Tanto é assim que as mesmas reportagens são obrigadas a reconhecer que os investimentos produziram aumentos no PIB que compensaram o aumento da dívida: se tomarmos em conta a relação dívida-PIB, somos informados que ela diminuiu em relação ao ano anterior, baixando ao patamar de 35,1%. Fica claro que o aumento do endividamento causado pelos “gastos” excessivos do governo foi mais do que contrabalançado pelo aumento da atividade econômica. O que fica de fora deste cálculo, então, só pode ser o pagamento com juros e amortizações da dívida, única variável que realmente explica, então, o tamanho do nosso enorme endividamento público.
Assim, é preciso sempre tomar cuidado para que não sejamos confundidos por “analistas” e “especialistas” de plantão na grande imprensa que, invariavelmente, estão mais interessados em propagar seus conhecidos mantras neoliberais (estado mínimo, corte de gastos sociais, privatizações) do que em realmente fazer uma análise honesta da situação econômica. De outro modo, nunca seremos capazes de entender porquê quase a metade (43,98%) do orçamento público federal vai diretamente para o pagamento de juros e amortizações das dívidas internas e externas. Em 2012, essa remuneração automática que o povo brasileiro concede ao capital financeiro globalizado atingiu a cifra de R$ 753 bilhões de reais.
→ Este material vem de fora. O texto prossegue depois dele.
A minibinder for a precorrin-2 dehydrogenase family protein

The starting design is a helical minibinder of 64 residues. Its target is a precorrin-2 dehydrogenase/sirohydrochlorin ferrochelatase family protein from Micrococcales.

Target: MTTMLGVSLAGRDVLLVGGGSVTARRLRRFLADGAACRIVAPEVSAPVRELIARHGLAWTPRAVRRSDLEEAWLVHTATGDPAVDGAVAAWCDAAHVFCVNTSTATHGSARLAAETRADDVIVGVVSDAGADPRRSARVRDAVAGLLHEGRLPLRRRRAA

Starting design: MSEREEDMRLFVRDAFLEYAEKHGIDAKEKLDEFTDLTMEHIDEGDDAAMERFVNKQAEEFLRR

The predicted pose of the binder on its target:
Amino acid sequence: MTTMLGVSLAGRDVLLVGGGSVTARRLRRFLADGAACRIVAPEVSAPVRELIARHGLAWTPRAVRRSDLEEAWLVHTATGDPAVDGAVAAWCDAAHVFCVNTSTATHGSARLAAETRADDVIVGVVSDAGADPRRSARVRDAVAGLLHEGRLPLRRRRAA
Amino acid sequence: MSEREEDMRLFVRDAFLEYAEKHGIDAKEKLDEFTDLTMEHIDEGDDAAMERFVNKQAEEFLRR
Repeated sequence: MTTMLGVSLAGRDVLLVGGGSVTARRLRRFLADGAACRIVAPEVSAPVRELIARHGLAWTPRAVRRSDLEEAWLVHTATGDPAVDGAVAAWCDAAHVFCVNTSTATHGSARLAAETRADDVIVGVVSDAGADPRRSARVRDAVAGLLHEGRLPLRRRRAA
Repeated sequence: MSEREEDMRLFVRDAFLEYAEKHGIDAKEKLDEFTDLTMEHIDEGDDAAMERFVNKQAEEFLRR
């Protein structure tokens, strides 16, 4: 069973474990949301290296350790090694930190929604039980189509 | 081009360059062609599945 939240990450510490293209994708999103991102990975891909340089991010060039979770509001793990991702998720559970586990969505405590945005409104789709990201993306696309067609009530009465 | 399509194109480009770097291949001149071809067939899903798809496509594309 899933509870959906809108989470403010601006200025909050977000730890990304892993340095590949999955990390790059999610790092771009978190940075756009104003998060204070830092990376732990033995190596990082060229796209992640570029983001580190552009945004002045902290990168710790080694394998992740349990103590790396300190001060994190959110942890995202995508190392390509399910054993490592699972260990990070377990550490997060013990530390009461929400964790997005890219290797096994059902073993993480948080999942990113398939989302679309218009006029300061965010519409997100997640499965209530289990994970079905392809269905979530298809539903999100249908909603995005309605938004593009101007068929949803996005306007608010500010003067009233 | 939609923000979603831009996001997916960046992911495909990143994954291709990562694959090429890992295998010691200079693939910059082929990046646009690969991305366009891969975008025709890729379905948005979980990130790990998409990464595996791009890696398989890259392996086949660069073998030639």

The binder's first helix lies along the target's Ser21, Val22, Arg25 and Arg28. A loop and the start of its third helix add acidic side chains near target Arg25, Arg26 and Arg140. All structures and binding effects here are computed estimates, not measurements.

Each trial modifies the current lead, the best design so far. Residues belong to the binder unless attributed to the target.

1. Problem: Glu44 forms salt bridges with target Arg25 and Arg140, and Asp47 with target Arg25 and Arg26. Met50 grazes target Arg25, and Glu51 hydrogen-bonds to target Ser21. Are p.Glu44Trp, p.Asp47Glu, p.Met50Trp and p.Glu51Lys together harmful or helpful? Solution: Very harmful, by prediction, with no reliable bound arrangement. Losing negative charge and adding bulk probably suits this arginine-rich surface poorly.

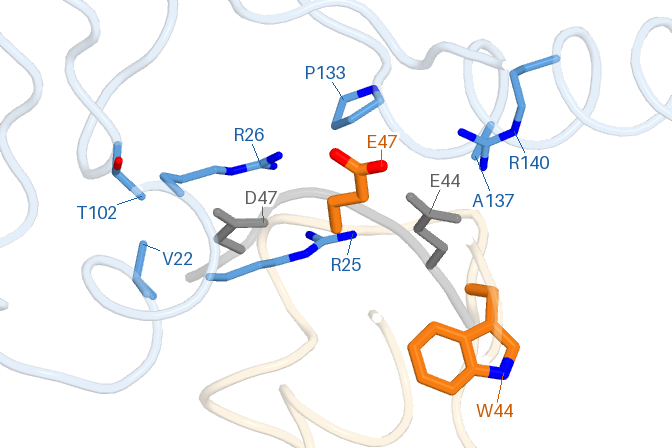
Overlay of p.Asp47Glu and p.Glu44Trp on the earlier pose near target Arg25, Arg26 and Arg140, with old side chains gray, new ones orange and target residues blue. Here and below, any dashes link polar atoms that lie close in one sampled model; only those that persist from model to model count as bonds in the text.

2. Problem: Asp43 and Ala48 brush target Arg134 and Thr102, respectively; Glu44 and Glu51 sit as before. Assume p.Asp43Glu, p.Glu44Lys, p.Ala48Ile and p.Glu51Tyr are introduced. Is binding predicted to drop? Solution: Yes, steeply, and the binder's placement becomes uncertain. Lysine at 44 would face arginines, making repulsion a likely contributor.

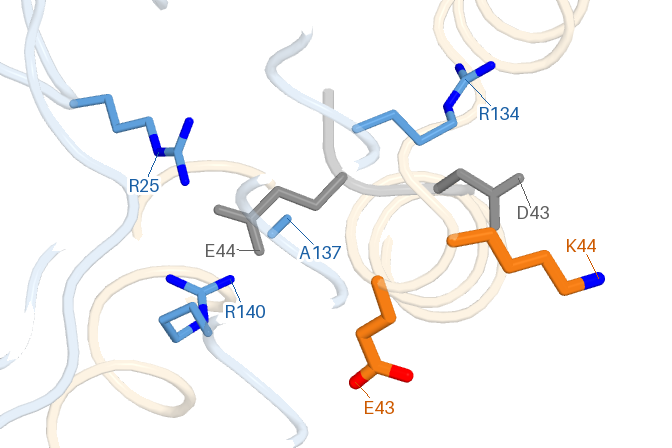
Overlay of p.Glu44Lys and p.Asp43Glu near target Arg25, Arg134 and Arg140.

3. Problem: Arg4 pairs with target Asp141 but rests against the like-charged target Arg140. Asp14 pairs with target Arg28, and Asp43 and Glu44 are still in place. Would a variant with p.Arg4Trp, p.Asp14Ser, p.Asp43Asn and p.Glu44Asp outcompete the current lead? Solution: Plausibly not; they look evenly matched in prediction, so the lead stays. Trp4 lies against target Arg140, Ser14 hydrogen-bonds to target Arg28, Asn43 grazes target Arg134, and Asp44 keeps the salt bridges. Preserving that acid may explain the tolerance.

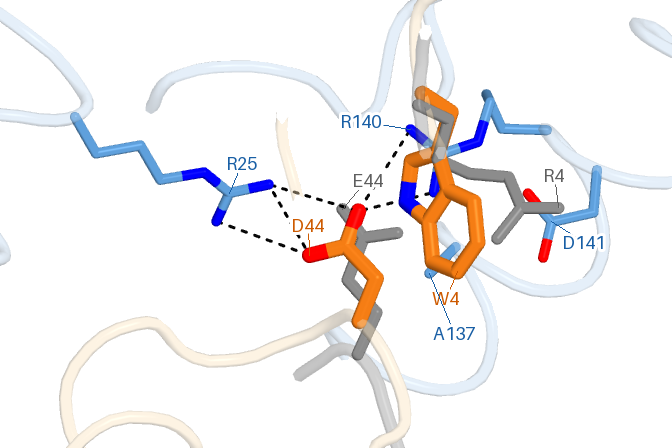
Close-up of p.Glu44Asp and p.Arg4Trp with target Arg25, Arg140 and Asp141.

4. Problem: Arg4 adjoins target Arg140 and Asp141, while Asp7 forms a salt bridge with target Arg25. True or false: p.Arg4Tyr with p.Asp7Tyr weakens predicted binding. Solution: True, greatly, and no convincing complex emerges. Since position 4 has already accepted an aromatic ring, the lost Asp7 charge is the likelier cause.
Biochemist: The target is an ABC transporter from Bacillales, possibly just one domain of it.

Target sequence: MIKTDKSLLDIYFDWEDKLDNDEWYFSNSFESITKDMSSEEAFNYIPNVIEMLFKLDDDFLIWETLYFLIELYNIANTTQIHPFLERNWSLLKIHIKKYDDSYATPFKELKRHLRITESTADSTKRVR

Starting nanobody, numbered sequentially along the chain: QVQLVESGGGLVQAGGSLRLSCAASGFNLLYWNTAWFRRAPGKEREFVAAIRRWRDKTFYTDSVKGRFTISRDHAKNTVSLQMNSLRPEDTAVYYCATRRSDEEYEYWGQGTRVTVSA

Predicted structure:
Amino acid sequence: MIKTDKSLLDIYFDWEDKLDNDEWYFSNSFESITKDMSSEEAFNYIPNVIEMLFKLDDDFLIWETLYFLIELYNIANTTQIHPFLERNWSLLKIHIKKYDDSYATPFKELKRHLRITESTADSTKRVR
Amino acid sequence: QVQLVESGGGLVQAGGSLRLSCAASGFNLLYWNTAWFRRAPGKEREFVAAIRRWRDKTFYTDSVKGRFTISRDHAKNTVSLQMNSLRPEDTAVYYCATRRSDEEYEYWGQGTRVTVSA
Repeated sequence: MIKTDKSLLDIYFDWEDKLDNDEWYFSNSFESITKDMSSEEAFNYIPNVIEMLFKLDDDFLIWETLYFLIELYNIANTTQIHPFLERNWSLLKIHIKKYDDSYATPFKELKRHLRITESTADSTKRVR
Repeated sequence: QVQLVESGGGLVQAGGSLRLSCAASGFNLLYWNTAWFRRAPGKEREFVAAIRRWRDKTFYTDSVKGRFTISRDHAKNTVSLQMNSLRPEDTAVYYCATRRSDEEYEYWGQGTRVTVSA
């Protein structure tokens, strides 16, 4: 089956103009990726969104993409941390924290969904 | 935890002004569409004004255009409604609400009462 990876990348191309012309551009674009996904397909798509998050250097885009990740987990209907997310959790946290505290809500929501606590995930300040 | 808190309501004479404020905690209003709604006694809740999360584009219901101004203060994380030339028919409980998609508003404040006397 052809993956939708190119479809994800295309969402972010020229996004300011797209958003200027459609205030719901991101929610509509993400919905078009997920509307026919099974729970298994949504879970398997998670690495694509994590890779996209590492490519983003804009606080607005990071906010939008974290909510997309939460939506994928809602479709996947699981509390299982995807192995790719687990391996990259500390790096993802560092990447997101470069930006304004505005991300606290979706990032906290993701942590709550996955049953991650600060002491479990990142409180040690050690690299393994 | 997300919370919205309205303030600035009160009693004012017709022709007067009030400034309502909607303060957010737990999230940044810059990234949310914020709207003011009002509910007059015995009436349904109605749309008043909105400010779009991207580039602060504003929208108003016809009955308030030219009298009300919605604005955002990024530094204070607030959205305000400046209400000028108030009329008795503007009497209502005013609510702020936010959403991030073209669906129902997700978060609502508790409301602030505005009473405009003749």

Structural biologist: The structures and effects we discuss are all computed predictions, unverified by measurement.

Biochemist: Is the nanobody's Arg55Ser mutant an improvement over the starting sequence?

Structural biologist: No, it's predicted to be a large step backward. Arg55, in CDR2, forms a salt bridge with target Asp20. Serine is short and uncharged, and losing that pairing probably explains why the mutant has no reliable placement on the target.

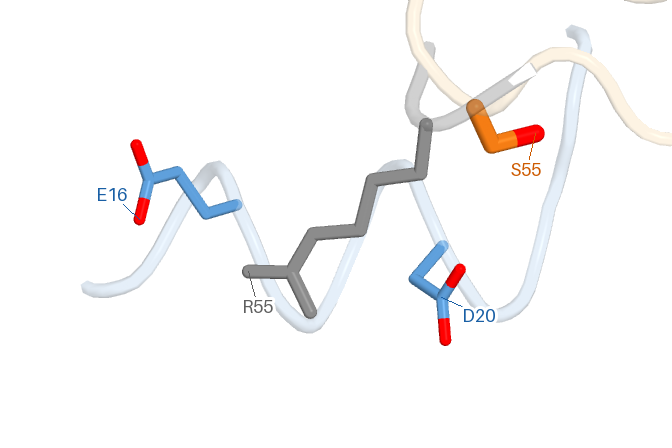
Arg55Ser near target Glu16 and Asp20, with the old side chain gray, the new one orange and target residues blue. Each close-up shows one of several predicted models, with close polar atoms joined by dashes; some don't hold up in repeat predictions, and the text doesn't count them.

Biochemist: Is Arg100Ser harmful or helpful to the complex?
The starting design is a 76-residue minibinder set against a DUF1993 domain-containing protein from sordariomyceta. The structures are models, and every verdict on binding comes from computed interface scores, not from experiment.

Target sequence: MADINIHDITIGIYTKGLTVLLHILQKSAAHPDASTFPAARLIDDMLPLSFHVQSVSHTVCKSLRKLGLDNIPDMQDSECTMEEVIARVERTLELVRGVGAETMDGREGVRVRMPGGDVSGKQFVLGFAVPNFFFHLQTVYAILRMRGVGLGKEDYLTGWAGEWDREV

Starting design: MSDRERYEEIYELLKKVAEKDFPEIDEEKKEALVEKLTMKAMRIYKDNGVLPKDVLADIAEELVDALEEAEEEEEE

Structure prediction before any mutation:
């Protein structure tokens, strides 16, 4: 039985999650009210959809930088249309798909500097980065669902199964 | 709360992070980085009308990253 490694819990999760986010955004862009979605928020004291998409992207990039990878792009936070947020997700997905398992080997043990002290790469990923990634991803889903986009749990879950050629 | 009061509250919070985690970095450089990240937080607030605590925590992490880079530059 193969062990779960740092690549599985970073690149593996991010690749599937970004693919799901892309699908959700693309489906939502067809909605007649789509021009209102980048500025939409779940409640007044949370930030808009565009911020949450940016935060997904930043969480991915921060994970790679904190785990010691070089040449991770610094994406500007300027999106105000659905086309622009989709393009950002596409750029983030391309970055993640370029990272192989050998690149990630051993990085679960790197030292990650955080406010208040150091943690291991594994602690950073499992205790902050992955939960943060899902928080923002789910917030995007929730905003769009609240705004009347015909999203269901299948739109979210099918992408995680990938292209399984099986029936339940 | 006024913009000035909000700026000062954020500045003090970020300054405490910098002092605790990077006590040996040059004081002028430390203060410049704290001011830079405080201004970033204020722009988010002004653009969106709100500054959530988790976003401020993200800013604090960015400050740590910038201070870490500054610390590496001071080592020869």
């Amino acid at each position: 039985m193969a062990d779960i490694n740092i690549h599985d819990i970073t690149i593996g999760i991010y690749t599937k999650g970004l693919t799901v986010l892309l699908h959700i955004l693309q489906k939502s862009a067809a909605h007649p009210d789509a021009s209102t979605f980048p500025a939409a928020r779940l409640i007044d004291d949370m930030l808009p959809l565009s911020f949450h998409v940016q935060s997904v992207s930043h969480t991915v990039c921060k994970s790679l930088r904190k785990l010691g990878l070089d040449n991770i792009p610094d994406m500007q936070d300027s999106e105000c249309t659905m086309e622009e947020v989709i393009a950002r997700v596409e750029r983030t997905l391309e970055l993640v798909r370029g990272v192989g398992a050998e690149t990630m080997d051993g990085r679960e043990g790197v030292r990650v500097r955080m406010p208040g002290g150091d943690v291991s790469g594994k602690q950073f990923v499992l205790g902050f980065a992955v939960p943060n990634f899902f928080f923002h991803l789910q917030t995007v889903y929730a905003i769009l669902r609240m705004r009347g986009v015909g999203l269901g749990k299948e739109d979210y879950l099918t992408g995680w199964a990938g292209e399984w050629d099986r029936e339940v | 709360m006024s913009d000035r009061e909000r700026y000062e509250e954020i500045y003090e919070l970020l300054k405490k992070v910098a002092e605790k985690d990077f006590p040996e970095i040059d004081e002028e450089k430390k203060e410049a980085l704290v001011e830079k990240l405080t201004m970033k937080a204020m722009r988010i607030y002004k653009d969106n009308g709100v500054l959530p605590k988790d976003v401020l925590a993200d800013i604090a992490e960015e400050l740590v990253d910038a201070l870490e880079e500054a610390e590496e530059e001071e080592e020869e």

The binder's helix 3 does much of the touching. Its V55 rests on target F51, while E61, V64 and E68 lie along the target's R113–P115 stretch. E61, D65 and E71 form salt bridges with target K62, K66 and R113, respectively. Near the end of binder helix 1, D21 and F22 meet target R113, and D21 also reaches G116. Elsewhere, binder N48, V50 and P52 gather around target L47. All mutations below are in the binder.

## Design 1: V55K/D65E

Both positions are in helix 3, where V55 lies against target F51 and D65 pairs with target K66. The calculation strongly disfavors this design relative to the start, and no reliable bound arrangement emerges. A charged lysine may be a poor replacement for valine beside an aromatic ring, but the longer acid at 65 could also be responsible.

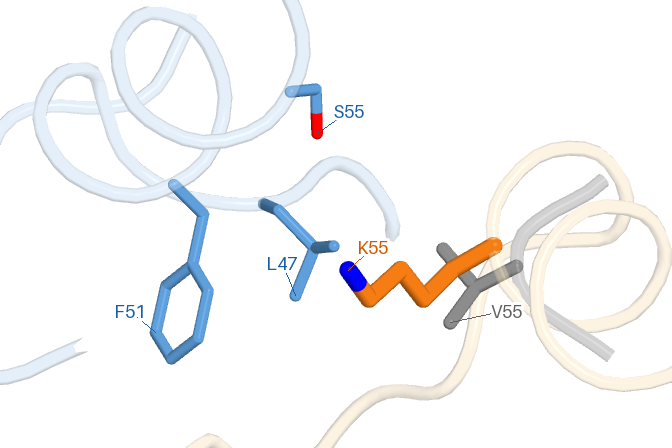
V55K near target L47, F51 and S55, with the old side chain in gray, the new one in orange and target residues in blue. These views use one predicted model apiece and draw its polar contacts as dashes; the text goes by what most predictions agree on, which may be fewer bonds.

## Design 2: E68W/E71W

Enquanto não apontarmos para a causa correta, nunca chegaremos à solução adequada. Se cairmos na armadilha de crer que são os gastos e investimentos públicos os “vilões” da dívida pública, nunca chegaremos nos verdadeiros culpados por esta situação: um modelo que prevê o financiamento do Estado através do endividamento e da financeirização da economia, propagado por representantes do mercado que ocupam posições nas bolsas de valores, bancos centrais, ministérios da fazenda e instituições financeiras multilaterais.
[1] Segundo dados do Movimento Xingu Vivo para Sempre: http://www.xinguvivo.org.br/2013/02/04/a-verdade-sobre-as-contas-da-usina-belo-monte-por-celio-berman[1] “Um paraíso fiscal em Santa Cruz”, produção do PACS, texto de Allan Mesentier (no prelo).
[1] Segundo as estimativas da Consultoria Legislativa do Senado Federal – junho/2012.
[1] Segundo Dossiê de Candidatura Rio 2016 – http://www.portaldatransparencia.gov.br/rio2016/matriz
Jubileu Sul Brasil
(com colaboração de Miguel Borba de Sá).